Exercise objective: To complete this task, print all the data below exactly but leave out the images.

Material provided:

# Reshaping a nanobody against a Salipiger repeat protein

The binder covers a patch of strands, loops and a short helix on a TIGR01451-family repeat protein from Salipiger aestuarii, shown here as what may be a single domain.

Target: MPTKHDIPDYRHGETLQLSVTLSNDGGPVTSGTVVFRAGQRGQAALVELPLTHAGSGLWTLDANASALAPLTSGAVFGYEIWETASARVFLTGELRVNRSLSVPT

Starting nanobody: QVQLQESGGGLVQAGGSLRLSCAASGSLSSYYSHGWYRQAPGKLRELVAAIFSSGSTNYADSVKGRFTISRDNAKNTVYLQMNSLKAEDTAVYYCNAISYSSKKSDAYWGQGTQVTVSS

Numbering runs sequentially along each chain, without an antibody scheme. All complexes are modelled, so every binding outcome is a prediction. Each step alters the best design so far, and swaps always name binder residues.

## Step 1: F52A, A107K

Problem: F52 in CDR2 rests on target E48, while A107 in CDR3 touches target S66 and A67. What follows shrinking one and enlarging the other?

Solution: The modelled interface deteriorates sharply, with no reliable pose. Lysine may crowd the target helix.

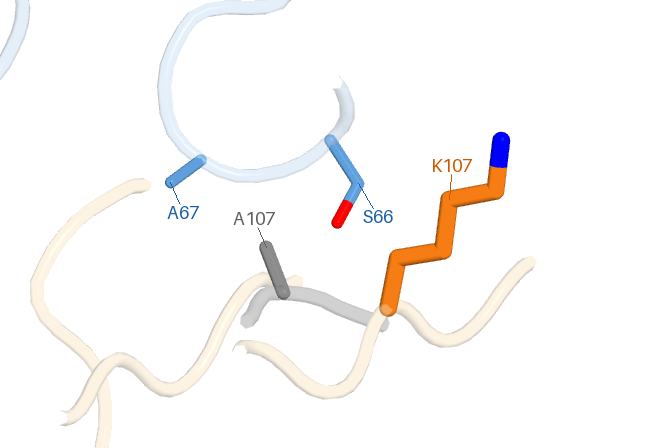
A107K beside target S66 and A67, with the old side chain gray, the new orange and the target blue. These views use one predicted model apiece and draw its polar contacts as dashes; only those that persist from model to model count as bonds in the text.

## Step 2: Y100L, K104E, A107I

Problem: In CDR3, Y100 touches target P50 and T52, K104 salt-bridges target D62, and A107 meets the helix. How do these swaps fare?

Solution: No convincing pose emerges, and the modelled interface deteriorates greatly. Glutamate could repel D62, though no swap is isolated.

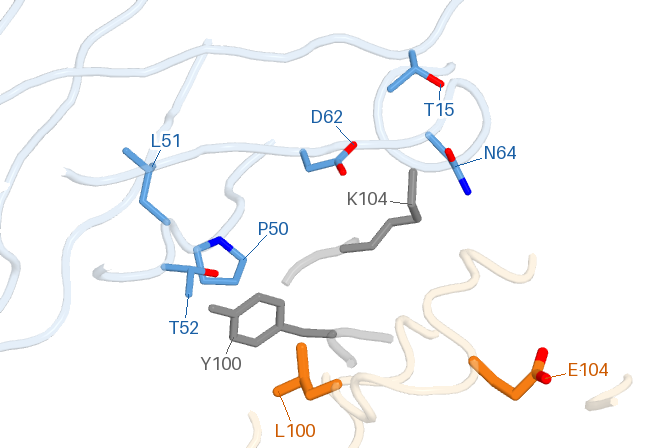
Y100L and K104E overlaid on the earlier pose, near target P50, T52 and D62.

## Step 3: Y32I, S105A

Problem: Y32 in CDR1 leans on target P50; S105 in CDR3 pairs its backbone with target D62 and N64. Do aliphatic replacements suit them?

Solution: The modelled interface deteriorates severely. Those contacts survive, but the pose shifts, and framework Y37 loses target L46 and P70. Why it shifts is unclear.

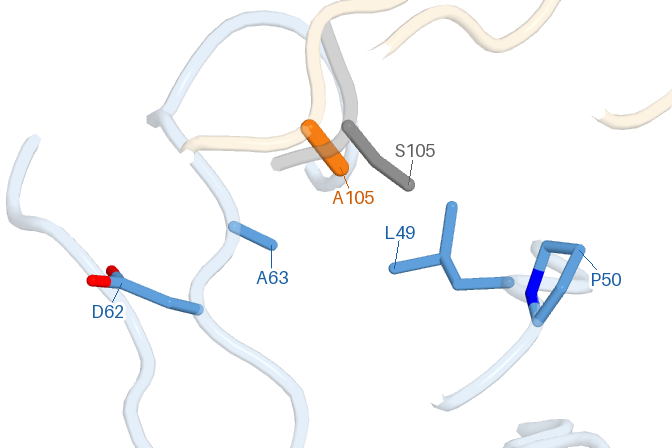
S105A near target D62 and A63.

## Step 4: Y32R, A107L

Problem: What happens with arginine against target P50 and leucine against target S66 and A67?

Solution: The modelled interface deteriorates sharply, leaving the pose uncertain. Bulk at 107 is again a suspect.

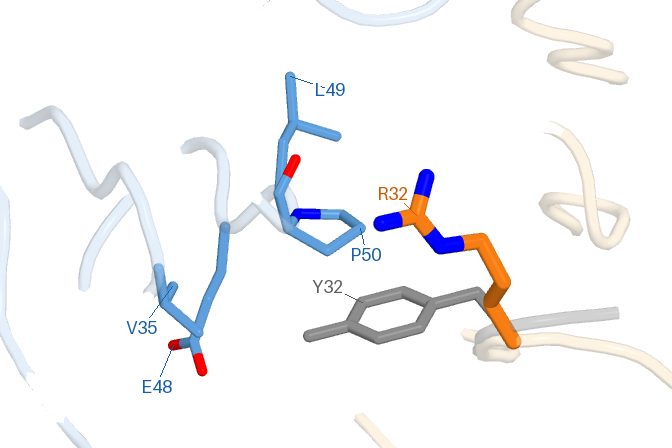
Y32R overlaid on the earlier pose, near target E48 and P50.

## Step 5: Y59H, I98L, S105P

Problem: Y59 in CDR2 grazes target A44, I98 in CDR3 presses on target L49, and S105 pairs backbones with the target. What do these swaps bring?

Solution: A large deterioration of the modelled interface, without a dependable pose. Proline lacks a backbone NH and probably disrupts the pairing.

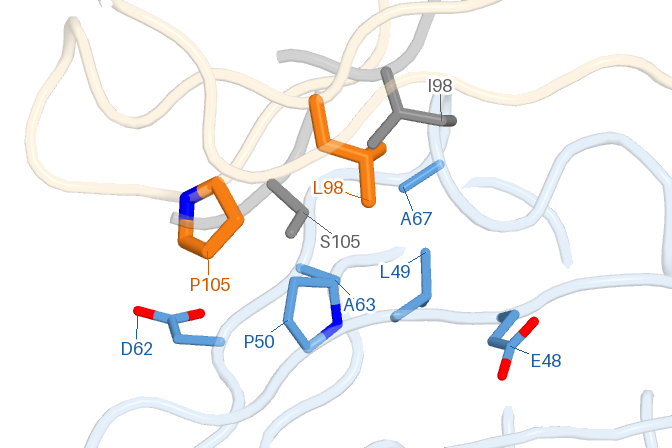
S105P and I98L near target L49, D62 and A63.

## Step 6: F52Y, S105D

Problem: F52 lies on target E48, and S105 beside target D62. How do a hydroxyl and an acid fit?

Task result:
# Reshaping a nanobody against a Salipiger repeat protein

The binder covers a patch of strands, loops and a short helix on a TIGR01451-family repeat protein from Salipiger aestuarii, shown here as what may be a single domain.

Target: MPTKHDIPDYRHGETLQLSVTLSNDGGPVTSGTVVFRAGQRGQAALVELPLTHAGSGLWTLDANASALAPLTSGAVFGYEIWETASARVFLTGELRVNRSLSVPT

Starting nanobody: QVQLQESGGGLVQAGGSLRLSCAASGSLSSYYSHGWYRQAPGKLRELVAAIFSSGSTNYADSVKGRFTISRDNAKNTVYLQMNSLKAEDTAVYYCNAISYSSKKSDAYWGQGTQVTVSS

Numbering runs sequentially along each chain, without an antibody scheme. All complexes are modelled, so every binding outcome is a prediction. Each step alters the best design so far, and swaps always name binder residues.

## Step 1: F52A, A107K

Problem: F52 in CDR2 rests on target E48, while A107 in CDR3 touches target S66 and A67. What follows shrinking one and enlarging the other?

Solution: The modelled interface deteriorates sharply, with no reliable pose. Lysine may crowd the target helix.

A107K beside target S66 and A67, with the old side chain gray, the new orange and the target blue. These views use one predicted model apiece and draw its polar contacts as dashes; only those that persist from model to model count as bonds in the text.

## Step 2: Y100L, K104E, A107I

Problem: In CDR3, Y100 touches target P50 and T52, K104 salt-bridges target D62, and A107 meets the helix. How do these swaps fare?

Solution: No convincing pose emerges, and the modelled interface deteriorates greatly. Glutamate could repel D62, though no swap is isolated.

Y100L and K104E overlaid on the earlier pose, near target P50, T52 and D62.

## Step 3: Y32I, S105A

Problem: Y32 in CDR1 leans on target P50; S105 in CDR3 pairs its backbone with target D62 and N64. Do aliphatic replacements suit them?

Solution: The modelled interface deteriorates severely. Those contacts survive, but the pose shifts, and framework Y37 loses target L46 and P70. Why it shifts is unclear.

S105A near target D62 and A63.

## Step 4: Y32R, A107L

Problem: What happens with arginine against target P50 and leucine against target S66 and A67?

Solution: The modelled interface deteriorates sharply, leaving the pose uncertain. Bulk at 107 is again a suspect.

Y32R overlaid on the earlier pose, near target E48 and P50.

## Step 5: Y59H, I98L, S105P

Problem: Y59 in CDR2 grazes target A44, I98 in CDR3 presses on target L49, and S105 pairs backbones with the target. What do these swaps bring?

Solution: A large deterioration of the modelled interface, without a dependable pose. Proline lacks a backbone NH and probably disrupts the pairing.

S105P and I98L near target L49, D62 and A63.

## Step 6: F52Y, S105D

Problem: F52 lies on target E48, and S105 beside target D62. How do a hydroxyl and an acid fit?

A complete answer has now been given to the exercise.